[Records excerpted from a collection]
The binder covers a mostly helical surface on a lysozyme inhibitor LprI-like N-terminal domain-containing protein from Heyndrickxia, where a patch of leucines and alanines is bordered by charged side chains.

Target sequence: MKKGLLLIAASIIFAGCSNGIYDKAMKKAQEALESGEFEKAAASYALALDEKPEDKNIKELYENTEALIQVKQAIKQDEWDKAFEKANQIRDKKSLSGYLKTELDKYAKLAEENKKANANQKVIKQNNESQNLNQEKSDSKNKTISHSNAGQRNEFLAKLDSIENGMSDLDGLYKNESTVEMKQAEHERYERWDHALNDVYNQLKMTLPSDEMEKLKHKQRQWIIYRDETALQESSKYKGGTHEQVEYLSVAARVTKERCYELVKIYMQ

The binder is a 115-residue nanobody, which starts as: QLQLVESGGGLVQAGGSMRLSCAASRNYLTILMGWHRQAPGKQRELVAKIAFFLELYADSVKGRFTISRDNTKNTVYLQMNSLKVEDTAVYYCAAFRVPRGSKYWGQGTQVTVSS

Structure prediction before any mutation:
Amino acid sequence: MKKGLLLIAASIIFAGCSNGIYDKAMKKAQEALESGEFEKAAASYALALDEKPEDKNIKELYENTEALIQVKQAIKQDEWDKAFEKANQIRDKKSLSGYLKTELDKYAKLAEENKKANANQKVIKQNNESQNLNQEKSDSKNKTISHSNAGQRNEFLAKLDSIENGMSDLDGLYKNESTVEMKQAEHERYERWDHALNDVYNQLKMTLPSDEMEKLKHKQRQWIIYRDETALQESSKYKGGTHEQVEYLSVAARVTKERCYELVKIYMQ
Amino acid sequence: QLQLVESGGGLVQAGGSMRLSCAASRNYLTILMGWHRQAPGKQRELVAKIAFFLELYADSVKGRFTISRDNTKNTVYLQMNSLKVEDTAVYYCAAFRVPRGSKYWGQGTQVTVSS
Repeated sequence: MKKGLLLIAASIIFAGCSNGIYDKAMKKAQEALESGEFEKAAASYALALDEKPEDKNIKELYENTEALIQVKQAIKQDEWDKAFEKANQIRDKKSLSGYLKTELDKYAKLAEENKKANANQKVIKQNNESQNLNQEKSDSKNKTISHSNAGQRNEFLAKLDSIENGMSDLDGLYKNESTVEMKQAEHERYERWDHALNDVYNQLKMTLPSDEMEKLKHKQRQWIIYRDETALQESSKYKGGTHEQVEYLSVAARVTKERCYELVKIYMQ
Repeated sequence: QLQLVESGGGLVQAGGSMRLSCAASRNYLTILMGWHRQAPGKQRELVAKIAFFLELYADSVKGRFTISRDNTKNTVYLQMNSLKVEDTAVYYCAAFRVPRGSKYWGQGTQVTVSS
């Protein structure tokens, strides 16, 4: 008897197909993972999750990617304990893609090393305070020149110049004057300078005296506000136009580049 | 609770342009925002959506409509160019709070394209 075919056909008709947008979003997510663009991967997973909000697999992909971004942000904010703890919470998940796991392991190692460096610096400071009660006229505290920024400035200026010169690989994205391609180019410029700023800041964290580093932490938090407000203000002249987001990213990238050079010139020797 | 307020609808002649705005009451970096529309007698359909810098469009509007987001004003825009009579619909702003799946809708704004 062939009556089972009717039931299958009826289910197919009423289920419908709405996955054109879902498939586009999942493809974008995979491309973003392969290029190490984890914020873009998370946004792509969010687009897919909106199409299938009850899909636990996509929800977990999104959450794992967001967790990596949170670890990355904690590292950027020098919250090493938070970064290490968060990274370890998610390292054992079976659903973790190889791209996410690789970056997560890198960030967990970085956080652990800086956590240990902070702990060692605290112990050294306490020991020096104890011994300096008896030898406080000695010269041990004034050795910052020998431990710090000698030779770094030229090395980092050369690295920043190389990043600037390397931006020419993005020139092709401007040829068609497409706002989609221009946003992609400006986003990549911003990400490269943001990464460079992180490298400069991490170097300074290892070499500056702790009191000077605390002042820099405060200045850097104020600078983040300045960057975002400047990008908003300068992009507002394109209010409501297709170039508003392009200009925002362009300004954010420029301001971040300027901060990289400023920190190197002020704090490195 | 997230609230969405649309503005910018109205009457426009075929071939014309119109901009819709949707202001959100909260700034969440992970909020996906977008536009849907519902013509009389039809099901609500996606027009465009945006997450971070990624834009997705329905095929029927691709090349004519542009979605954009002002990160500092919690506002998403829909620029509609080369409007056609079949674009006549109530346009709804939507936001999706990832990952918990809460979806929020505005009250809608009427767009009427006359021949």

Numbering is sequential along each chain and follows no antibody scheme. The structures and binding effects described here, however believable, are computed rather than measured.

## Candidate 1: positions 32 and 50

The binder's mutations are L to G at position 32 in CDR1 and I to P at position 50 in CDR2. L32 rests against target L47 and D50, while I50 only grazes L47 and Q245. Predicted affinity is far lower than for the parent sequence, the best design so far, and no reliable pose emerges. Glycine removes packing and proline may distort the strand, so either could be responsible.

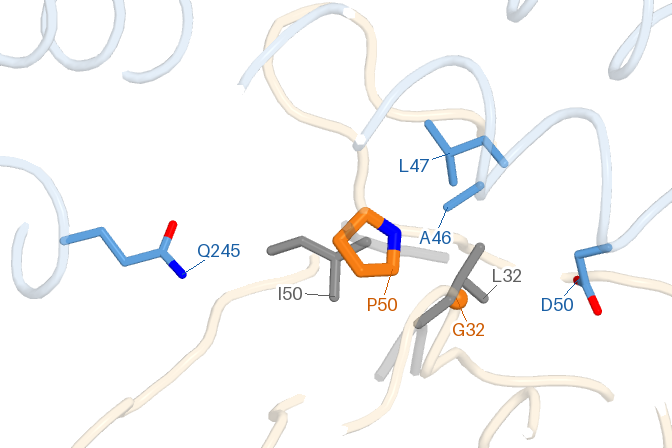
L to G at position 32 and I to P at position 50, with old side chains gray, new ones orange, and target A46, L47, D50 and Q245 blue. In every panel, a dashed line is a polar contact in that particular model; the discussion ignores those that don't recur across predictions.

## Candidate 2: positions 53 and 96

Exercise objective = Scan the entries for the word "positions". Report each line that has it.

Result of this task =
## Candidate 1: positions 32 and 50
## Candidate 2: positions 53 and 96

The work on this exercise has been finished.